Pizzas now come decked out in tomato sauce, white sauce and no sauce. Meated toppings range from chicken to beef to pork and seafood, in every shape and form. Cheese is no longer confined to mozzarella. Instead it's mixed and matched in every way imaginable.
Vegetables have always adorned pizza in some minor way. Dot them with mushrooms, highlight them with whole garlic cloves or mix and match an assortment depending on likes and dislikes. If eating out, the cost goes up according to the number of toppings.
A favorite, basic vegetable pizza is topped with tomato sauce, plus small pieces or slices of broccoli, mushroom, green or red peppers, and onions. That's just a beginning and there's a world of choice, again based on the consumer's taste buds and likes or dislikes.
Pizza dough can be homemade. It is, however, available in various sizes at most supermarkets - white or whole wheat, cooked just a few minutes in the store to stop the dough rising and to shorten your cooking time at home.
Sauce, too, can be a simple home concoction tomato sauce (or paste and water), seasoned with herbs such as basil, oregano and crushed red pepper flakes, any of which compliments the tomato base.

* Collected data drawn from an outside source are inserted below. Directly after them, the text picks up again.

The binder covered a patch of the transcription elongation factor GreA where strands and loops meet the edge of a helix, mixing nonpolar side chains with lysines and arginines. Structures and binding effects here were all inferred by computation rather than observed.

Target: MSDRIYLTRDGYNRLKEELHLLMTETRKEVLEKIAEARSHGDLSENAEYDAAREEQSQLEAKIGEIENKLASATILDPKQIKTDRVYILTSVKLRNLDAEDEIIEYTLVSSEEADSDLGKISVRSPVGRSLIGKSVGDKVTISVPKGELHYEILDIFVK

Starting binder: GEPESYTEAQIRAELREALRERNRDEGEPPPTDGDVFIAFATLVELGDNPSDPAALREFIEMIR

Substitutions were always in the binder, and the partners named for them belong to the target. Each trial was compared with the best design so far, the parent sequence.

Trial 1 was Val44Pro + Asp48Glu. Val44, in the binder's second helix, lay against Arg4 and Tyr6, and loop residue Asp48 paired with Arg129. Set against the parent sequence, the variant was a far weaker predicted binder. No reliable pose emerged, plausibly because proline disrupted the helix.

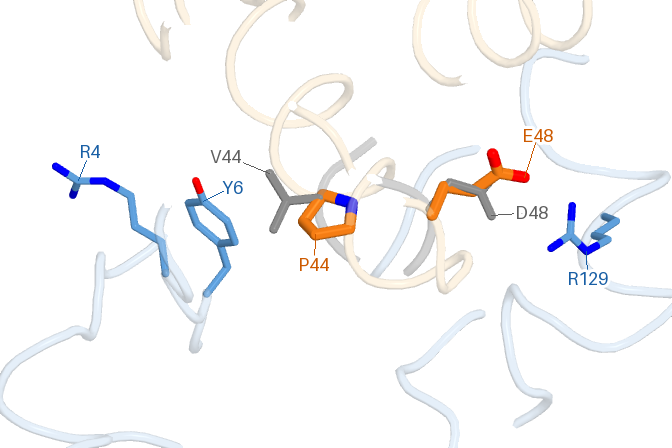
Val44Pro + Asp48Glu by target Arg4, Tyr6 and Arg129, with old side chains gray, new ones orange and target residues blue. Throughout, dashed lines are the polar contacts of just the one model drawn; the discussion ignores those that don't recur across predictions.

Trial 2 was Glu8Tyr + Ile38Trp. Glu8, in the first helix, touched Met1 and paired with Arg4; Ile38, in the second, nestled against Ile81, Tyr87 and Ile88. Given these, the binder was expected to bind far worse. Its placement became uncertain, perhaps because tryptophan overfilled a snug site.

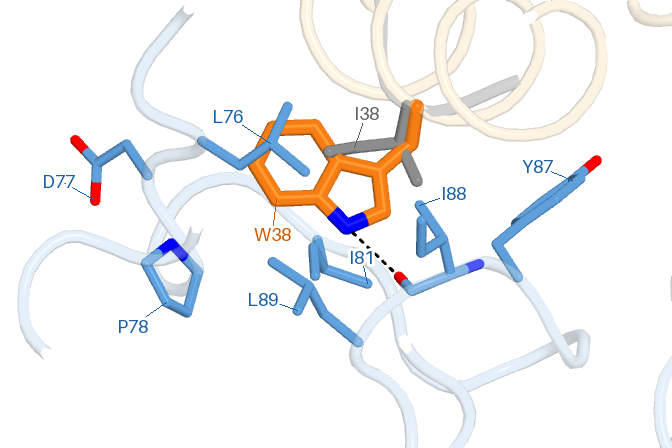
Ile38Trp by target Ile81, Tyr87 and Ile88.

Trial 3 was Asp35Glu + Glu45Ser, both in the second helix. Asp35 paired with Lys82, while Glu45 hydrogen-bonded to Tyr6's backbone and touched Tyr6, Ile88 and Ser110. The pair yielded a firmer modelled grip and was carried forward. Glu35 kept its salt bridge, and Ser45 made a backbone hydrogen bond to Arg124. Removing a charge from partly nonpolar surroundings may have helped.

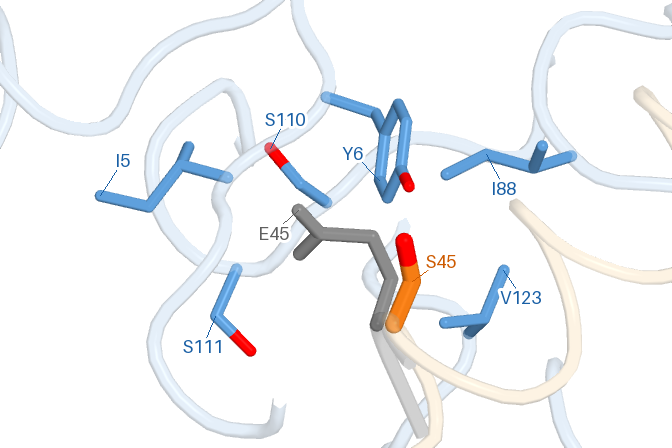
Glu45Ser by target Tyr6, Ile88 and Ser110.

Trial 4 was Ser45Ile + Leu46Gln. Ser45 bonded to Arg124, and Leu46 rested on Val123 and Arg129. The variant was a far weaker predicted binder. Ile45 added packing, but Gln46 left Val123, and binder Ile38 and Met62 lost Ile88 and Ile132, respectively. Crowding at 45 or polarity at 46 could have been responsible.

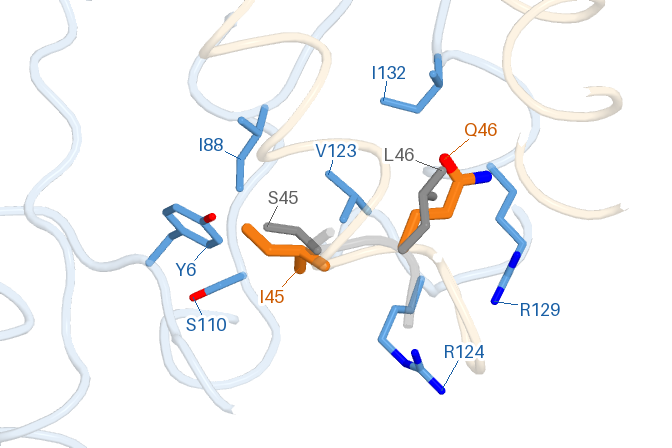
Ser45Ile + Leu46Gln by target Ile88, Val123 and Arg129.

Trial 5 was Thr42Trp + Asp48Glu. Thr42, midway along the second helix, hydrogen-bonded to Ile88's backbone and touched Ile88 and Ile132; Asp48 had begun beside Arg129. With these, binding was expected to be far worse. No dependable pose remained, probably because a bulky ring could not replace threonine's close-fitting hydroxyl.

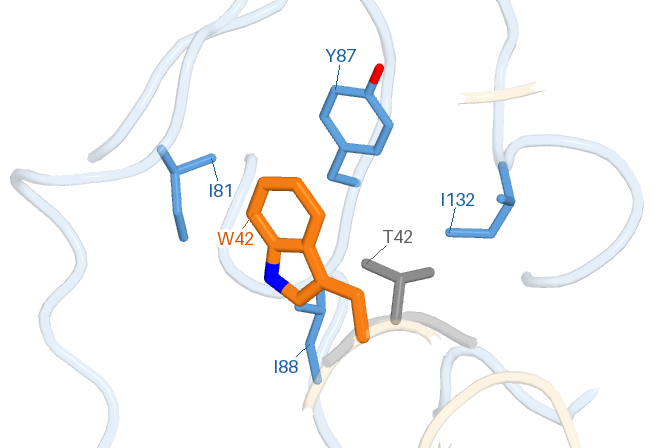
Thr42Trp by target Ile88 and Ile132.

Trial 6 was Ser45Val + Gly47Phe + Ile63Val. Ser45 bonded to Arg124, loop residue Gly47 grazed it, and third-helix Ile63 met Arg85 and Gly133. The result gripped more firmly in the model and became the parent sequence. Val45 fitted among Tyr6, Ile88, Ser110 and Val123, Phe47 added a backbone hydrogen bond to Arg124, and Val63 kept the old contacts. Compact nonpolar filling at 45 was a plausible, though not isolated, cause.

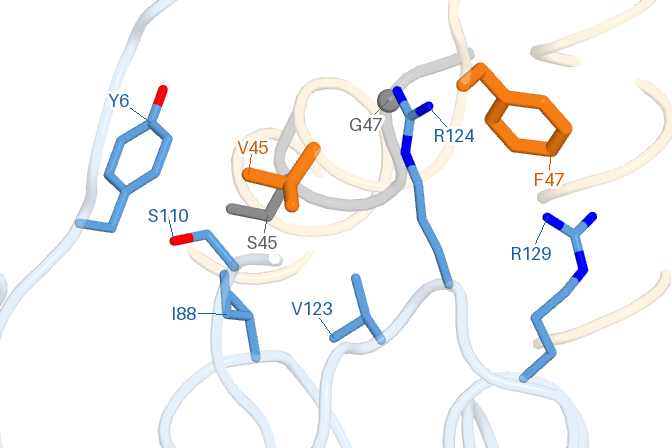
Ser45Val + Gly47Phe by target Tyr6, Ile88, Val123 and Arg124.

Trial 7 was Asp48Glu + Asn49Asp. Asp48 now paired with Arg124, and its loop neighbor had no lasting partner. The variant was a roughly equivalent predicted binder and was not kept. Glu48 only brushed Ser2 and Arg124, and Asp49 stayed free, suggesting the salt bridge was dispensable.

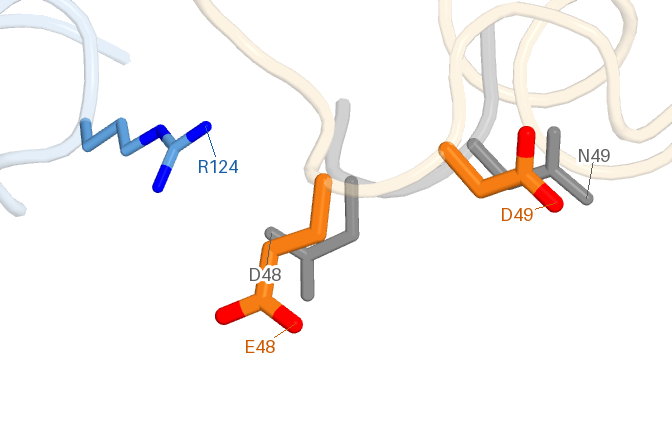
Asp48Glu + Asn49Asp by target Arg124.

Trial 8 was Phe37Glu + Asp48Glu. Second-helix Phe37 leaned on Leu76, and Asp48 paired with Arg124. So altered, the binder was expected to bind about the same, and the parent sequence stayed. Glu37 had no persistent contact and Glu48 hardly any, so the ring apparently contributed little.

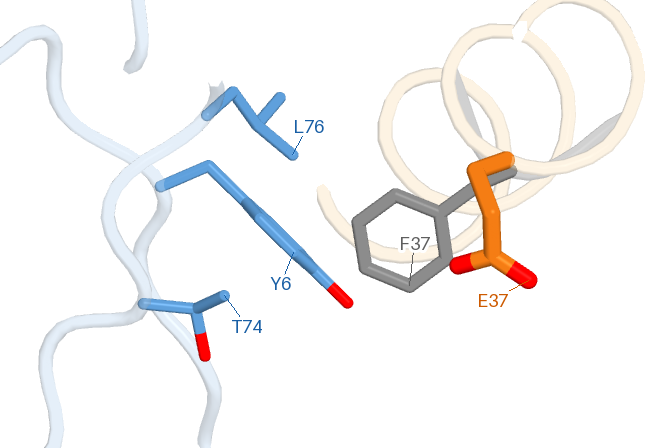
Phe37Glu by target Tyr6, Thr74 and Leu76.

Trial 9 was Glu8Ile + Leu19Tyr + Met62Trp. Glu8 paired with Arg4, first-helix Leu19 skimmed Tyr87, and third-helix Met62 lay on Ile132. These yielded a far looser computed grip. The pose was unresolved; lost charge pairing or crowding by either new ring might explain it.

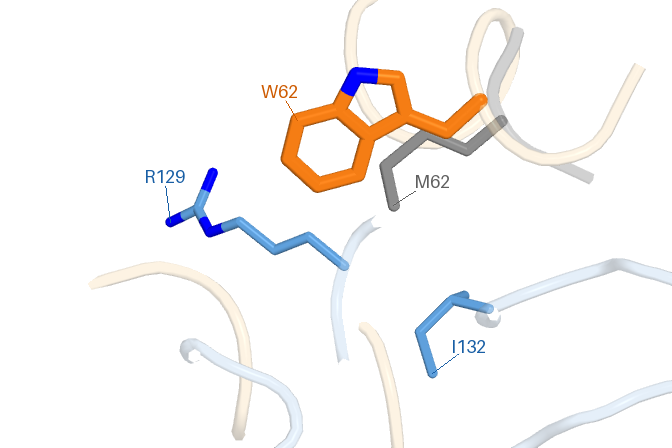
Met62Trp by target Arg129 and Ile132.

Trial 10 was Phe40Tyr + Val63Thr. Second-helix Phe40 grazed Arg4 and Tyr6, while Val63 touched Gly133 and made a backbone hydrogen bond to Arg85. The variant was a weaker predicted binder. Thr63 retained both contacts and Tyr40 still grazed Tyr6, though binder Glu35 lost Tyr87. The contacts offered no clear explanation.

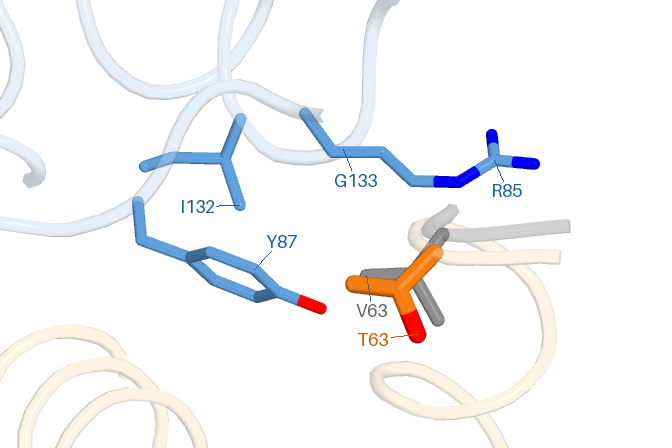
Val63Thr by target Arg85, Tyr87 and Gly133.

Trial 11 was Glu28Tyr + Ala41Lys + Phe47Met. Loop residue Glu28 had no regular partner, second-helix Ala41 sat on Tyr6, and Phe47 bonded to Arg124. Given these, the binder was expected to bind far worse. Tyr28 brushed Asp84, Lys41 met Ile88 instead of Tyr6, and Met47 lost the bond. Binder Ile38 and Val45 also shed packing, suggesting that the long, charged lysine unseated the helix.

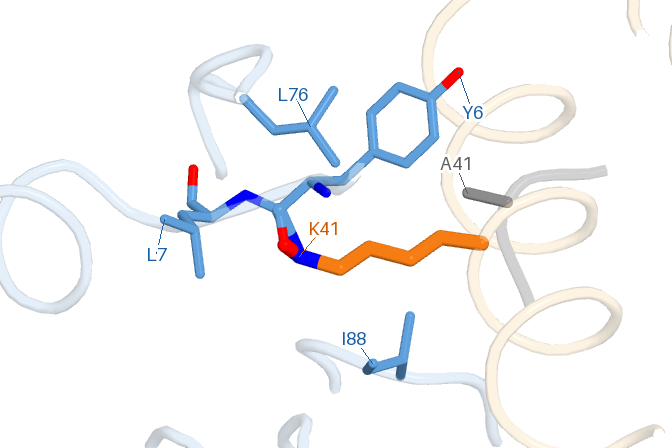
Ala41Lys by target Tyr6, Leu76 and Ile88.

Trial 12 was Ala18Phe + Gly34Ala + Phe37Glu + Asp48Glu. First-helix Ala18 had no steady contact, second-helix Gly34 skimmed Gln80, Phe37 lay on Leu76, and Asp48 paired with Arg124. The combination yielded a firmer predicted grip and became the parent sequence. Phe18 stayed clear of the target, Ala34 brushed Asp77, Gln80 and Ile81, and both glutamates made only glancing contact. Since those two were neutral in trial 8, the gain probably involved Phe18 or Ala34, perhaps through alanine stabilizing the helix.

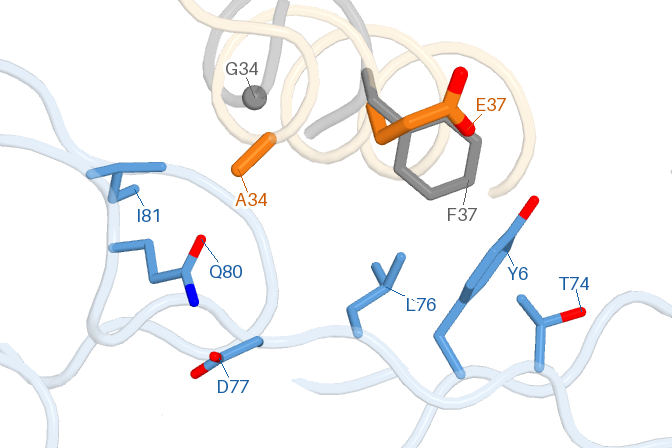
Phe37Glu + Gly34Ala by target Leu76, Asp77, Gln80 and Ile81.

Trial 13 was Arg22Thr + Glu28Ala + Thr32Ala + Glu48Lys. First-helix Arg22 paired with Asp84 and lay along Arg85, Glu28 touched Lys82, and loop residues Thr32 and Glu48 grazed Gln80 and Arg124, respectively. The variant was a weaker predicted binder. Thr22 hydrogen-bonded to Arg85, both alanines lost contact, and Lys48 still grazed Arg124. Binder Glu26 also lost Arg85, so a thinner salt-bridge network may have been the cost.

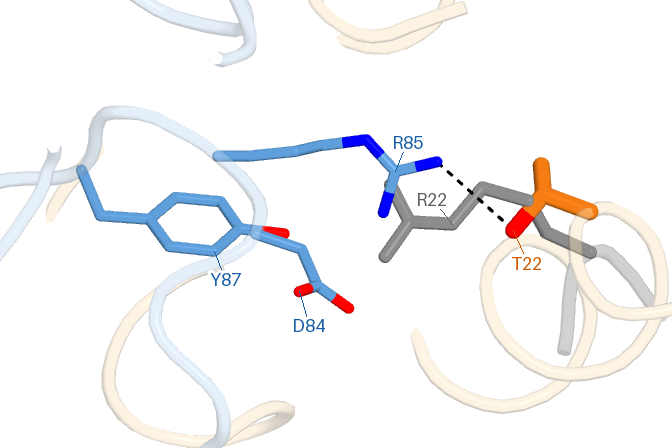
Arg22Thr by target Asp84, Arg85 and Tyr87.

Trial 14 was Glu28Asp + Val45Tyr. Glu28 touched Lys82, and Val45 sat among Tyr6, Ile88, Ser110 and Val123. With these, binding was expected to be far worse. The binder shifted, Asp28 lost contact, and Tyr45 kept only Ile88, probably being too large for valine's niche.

Some vegetables such as eggplant require precooking, as least partially. Most, however, will cook after placed on the pizza and in a very hot oven, as long as they have been slivered, sliced or diced into small enough pieces. Vegetable pizzas seem to fare well with the sauce as the base layer, followed by cheeses and then topped with veggies. It's tempting to heap vegetables high. A thin layer spread loosely over the top is a good way to start. After seeing and tasting the results, consideration can be given to which vegetables will go well if greater amounts are used. There's a fine balance so that none of the ingredients - crust, sauce, cheeses or vegetables - overwhelm each other.